■ **Source material**:
☆ ☆ ☆

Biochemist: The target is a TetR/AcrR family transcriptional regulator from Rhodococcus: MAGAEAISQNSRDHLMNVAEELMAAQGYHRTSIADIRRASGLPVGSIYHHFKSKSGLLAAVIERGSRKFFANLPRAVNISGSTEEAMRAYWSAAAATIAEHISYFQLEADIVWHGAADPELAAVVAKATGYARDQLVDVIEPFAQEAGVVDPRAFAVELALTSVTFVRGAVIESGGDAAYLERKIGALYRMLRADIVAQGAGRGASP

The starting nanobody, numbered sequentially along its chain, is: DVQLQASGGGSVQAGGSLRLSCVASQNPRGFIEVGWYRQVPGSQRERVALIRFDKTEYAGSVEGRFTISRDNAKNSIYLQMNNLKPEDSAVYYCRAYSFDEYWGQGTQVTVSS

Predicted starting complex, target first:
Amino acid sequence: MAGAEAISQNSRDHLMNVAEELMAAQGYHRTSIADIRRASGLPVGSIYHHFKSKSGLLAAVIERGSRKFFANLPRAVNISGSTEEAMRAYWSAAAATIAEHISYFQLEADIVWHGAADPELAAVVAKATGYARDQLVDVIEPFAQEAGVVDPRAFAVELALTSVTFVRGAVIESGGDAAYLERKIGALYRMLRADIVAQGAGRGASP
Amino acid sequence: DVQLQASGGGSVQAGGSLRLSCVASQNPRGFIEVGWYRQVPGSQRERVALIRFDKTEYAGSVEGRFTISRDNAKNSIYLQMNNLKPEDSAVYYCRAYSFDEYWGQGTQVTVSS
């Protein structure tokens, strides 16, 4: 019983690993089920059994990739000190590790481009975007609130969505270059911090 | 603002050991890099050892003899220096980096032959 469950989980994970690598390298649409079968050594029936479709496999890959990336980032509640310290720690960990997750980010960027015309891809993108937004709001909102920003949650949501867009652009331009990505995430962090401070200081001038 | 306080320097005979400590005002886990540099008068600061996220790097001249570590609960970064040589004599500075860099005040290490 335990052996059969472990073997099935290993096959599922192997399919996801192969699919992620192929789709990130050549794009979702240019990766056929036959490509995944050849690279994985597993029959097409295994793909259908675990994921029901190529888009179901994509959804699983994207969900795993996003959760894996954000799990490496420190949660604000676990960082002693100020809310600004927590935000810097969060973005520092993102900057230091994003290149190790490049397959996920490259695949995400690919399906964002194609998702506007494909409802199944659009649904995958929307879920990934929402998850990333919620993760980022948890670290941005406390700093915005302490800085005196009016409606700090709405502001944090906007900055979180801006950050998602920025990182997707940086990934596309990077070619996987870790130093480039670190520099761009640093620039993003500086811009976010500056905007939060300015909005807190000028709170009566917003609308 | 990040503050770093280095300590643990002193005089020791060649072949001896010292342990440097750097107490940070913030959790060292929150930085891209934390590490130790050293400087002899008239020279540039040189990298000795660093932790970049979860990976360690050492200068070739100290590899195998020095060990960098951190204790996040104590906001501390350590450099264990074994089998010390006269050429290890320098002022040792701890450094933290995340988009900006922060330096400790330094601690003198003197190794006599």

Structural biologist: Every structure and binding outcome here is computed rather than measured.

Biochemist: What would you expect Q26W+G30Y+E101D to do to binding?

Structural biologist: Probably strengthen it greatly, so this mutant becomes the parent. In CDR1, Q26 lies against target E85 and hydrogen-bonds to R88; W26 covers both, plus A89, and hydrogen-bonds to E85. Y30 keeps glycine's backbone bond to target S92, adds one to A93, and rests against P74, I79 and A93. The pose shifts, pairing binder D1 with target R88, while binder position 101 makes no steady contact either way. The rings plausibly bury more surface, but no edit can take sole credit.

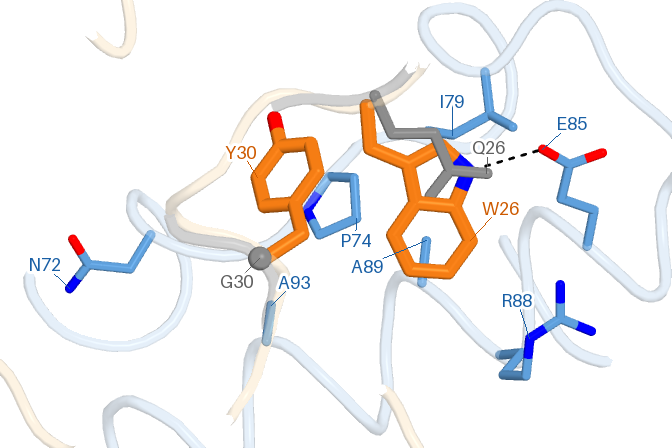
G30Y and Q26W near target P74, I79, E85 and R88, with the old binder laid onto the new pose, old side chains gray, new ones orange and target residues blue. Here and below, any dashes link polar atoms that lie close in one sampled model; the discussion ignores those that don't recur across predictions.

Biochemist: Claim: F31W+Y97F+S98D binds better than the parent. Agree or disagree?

☆ ☆ ☆

■ **Problem details**: Transcribe the records word for word and include no pictures.

■ **Written solution**:
Biochemist: The target is a TetR/AcrR family transcriptional regulator from Rhodococcus: MAGAEAISQNSRDHLMNVAEELMAAQGYHRTSIADIRRASGLPVGSIYHHFKSKSGLLAAVIERGSRKFFANLPRAVNISGSTEEAMRAYWSAAAATIAEHISYFQLEADIVWHGAADPELAAVVAKATGYARDQLVDVIEPFAQEAGVVDPRAFAVELALTSVTFVRGAVIESGGDAAYLERKIGALYRMLRADIVAQGAGRGASP

The starting nanobody, numbered sequentially along its chain, is: DVQLQASGGGSVQAGGSLRLSCVASQNPRGFIEVGWYRQVPGSQRERVALIRFDKTEYAGSVEGRFTISRDNAKNSIYLQMNNLKPEDSAVYYCRAYSFDEYWGQGTQVTVSS

Predicted starting complex, target first:
Amino acid sequence: MAGAEAISQNSRDHLMNVAEELMAAQGYHRTSIADIRRASGLPVGSIYHHFKSKSGLLAAVIERGSRKFFANLPRAVNISGSTEEAMRAYWSAAAATIAEHISYFQLEADIVWHGAADPELAAVVAKATGYARDQLVDVIEPFAQEAGVVDPRAFAVELALTSVTFVRGAVIESGGDAAYLERKIGALYRMLRADIVAQGAGRGASP
Amino acid sequence: DVQLQASGGGSVQAGGSLRLSCVASQNPRGFIEVGWYRQVPGSQRERVALIRFDKTEYAGSVEGRFTISRDNAKNSIYLQMNNLKPEDSAVYYCRAYSFDEYWGQGTQVTVSS
């Protein structure tokens, strides 16, 4: 019983690993089920059994990739000190590790481009975007609130969505270059911090 | 603002050991890099050892003899220096980096032959 469950989980994970690598390298649409079968050594029936479709496999890959990336980032509640310290720690960990997750980010960027015309891809993108937004709001909102920003949650949501867009652009331009990505995430962090401070200081001038 | 306080320097005979400590005002886990540099008068600061996220790097001249570590609960970064040589004599500075860099005040290490 335990052996059969472990073997099935290993096959599922192997399919996801192969699919992620192929789709990130050549794009979702240019990766056929036959490509995944050849690279994985597993029959097409295994793909259908675990994921029901190529888009179901994509959804699983994207969900795993996003959760894996954000799990490496420190949660604000676990960082002693100020809310600004927590935000810097969060973005520092993102900057230091994003290149190790490049397959996920490259695949995400690919399906964002194609998702506007494909409802199944659009649904995958929307879920990934929402998850990333919620993760980022948890670290941005406390700093915005302490800085005196009016409606700090709405502001944090906007900055979180801006950050998602920025990182997707940086990934596309990077070619996987870790130093480039670190520099761009640093620039993003500086811009976010500056905007939060300015909005807190000028709170009566917003609308 | 990040503050770093280095300590643990002193005089020791060649072949001896010292342990440097750097107490940070913030959790060292929150930085891209934390590490130790050293400087002899008239020279540039040189990298000795660093932790970049979860990976360690050492200068070739100290590899195998020095060990960098951190204790996040104590906001501390350590450099264990074994089998010390006269050429290890320098002022040792701890450094933290995340988009900006922060330096400790330094601690003198003197190794006599």

Structural biologist: Every structure and binding outcome here is computed rather than measured.

Biochemist: What would you expect Q26W+G30Y+E101D to do to binding?

Structural biologist: Probably strengthen it greatly, so this mutant becomes the parent. In CDR1, Q26 lies against target E85 and hydrogen-bonds to R88; W26 covers both, plus A89, and hydrogen-bonds to E85. Y30 keeps glycine's backbone bond to target S92, adds one to A93, and rests against P74, I79 and A93. The pose shifts, pairing binder D1 with target R88, while binder position 101 makes no steady contact either way. The rings plausibly bury more surface, but no edit can take sole credit.

G30Y and Q26W near target P74, I79, E85 and R88, with the old binder laid onto the new pose, old side chains gray, new ones orange and target residues blue. Here and below, any dashes link polar atoms that lie close in one sampled model; the discussion ignores those that don't recur across predictions.

Biochemist: Claim: F31W+Y97F+S98D binds better than the parent. Agree or disagree?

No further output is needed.